Sometimes the Referee may decide that a certain Task Roll is either easier or more difficult than usual. This could be for a variety of reasons including the prevailing local conditions, the specialist nature or complexity of the task, or the fact that someone (or something) is actively trying to disrupt the undertaking.
For example, when an Agility Task Roll is used to determine whether a character successfully climbs a surface, the Referee might rule the Task Difficulty as “Hard” if the surface is particularly smooth or slippery, and modify the Target Percentage accordingly.
Other examples of situations that might make a given task either easier or more difficult include:
- Trying to hit a target that is particularly large (easier) or small (more difficult).
- Trying to hit a target that is behind cover (more difficult).
- Trying to shoot a target that is closer (easier) or further away (more difficult).
- Trying to hit a target that is restrained in some way (easier).
- The advantage or disadvantage of height.
- The prevailing weather conditions or level of light.

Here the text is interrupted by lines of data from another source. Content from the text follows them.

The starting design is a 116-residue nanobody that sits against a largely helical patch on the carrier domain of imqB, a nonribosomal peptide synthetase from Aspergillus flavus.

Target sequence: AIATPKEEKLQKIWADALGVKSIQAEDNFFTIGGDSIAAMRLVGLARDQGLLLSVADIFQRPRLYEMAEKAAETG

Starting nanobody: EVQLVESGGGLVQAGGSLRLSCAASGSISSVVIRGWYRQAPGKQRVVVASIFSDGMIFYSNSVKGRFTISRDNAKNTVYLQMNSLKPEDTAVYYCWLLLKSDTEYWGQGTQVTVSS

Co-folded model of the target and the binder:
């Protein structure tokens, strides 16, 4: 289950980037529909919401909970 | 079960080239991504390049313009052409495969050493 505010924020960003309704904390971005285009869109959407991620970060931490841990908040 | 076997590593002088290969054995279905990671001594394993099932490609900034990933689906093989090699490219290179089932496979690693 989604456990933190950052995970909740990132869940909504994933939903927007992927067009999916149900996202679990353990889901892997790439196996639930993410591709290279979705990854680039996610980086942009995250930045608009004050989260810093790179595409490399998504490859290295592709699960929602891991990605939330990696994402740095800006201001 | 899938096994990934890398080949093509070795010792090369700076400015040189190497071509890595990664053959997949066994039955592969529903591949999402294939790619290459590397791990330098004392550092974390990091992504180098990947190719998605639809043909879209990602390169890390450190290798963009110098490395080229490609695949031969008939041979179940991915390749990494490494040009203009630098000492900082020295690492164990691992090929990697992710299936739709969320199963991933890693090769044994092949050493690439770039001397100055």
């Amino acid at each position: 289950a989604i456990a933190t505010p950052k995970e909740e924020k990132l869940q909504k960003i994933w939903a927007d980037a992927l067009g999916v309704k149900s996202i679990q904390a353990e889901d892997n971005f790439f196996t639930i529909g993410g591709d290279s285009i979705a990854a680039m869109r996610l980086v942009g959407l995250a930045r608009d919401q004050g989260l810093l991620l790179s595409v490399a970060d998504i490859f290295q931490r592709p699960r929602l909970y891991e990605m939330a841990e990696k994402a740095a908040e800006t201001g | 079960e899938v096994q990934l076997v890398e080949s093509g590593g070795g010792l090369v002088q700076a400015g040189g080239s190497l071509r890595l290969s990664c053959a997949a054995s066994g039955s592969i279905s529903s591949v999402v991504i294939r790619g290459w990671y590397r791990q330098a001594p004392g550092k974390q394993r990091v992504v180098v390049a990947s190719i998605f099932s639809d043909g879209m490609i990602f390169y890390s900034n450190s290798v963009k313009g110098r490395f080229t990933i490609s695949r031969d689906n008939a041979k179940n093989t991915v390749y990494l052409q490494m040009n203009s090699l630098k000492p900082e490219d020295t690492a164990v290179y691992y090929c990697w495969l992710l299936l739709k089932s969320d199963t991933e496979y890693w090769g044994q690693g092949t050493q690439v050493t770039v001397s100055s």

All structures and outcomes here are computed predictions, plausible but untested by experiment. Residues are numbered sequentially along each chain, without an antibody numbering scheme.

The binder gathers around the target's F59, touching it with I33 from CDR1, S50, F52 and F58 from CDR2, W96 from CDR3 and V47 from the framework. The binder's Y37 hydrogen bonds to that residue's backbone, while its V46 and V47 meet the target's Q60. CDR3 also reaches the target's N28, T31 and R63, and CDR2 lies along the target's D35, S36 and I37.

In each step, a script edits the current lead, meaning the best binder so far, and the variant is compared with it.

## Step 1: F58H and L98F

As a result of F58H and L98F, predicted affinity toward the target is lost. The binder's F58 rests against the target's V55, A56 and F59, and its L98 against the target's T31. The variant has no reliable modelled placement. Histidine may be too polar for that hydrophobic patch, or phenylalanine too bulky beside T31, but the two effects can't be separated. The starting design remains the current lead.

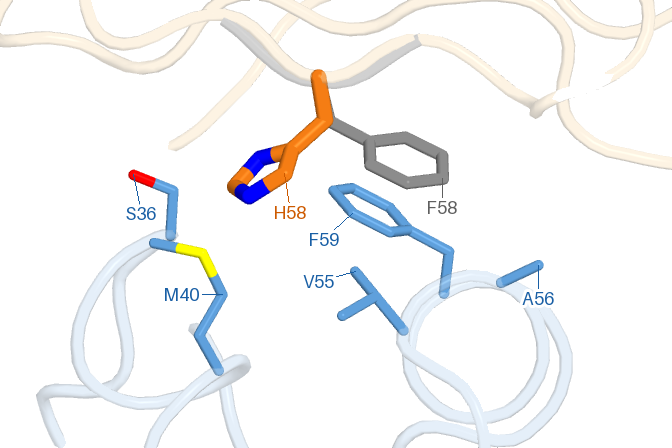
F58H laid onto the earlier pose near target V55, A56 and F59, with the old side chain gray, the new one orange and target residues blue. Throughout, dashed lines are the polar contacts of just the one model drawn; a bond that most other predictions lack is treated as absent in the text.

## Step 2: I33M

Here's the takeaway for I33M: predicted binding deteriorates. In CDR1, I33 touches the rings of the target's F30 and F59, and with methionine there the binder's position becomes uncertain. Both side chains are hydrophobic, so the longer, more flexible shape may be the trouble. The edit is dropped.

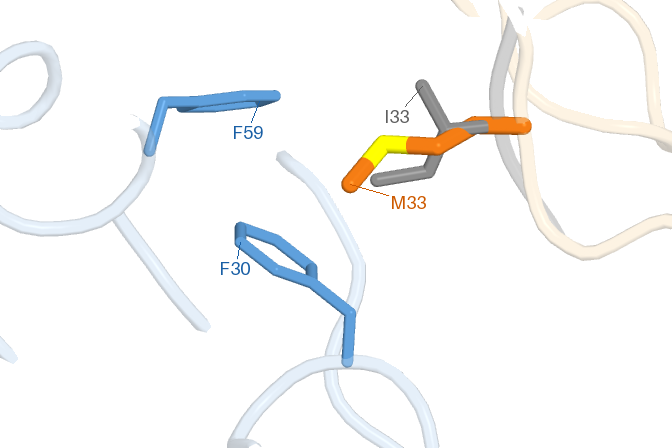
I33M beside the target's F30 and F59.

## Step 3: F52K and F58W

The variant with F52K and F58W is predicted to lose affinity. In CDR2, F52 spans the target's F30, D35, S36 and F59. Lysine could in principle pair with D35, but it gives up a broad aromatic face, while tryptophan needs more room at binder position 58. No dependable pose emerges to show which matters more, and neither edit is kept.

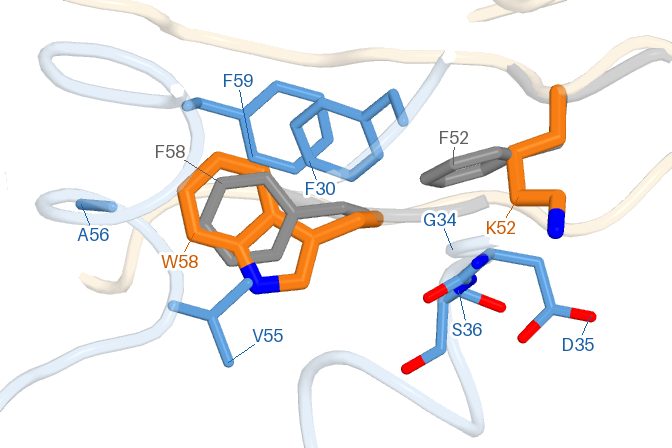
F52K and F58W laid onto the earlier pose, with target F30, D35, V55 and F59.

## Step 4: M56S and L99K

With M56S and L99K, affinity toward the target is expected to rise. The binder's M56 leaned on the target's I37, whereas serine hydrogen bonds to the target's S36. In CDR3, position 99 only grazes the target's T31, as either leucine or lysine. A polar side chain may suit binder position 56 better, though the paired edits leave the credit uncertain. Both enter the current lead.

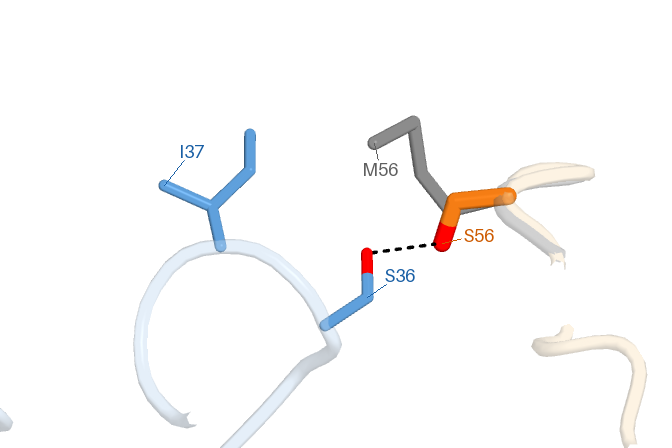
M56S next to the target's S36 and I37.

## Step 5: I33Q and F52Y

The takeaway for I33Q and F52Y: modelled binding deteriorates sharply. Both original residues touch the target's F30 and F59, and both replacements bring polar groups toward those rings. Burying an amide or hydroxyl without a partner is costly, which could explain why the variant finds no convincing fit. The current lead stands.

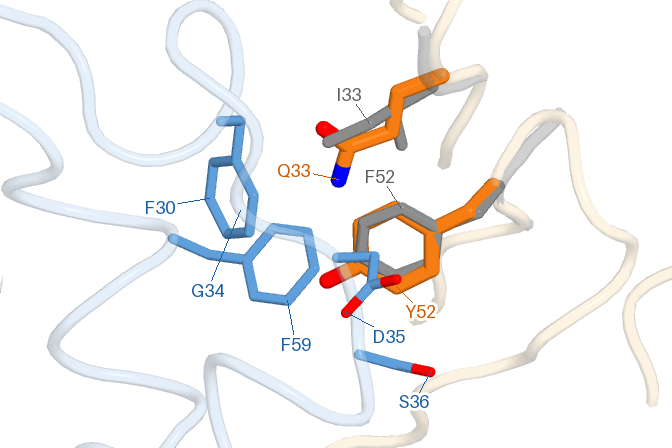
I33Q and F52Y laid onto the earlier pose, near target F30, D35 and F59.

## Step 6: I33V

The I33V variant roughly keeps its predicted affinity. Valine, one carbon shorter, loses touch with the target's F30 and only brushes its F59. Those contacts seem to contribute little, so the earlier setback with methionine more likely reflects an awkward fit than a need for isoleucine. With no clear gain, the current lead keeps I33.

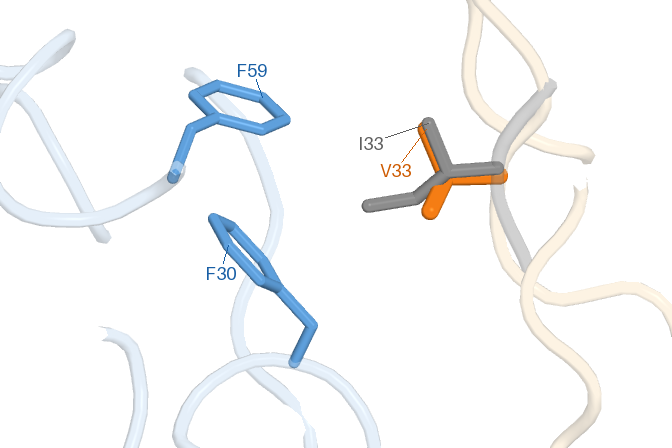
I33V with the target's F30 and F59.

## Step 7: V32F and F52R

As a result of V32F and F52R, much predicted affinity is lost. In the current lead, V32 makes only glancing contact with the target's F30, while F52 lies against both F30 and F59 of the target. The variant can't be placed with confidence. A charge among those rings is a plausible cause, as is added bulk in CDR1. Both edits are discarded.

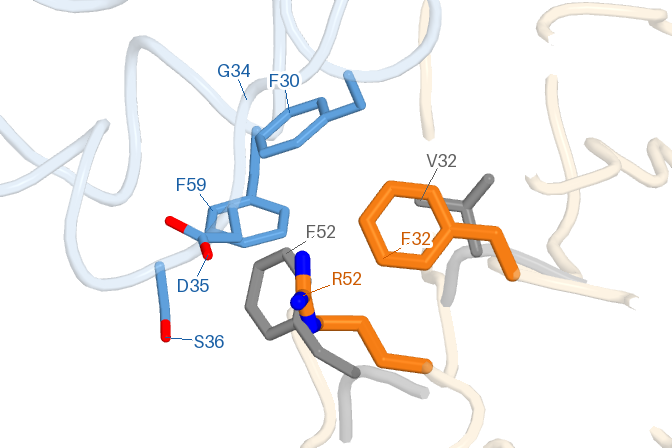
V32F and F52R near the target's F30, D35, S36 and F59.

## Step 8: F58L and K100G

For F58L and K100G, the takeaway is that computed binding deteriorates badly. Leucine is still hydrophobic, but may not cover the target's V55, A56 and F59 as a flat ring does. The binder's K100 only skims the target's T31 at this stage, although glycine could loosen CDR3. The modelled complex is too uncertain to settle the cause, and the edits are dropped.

The table below summarises the suggested Difficulty Modifiers, although the Referee is free to amend these as they see fit. However, to avoid unnecessary complexity that slows the game down, it is recommended that relatively small modifications (e.g. +/-5% or +/-10%) are avoided as unnecessary. Difficulty Modifiers are best treated with a broad brush.
Where multiple factors are in play, the Difficulty Modifier represents the net effect of those factors. For example, the Referee may decide that the net effect of trying to shoot a large, but distant, target is a zero modifier.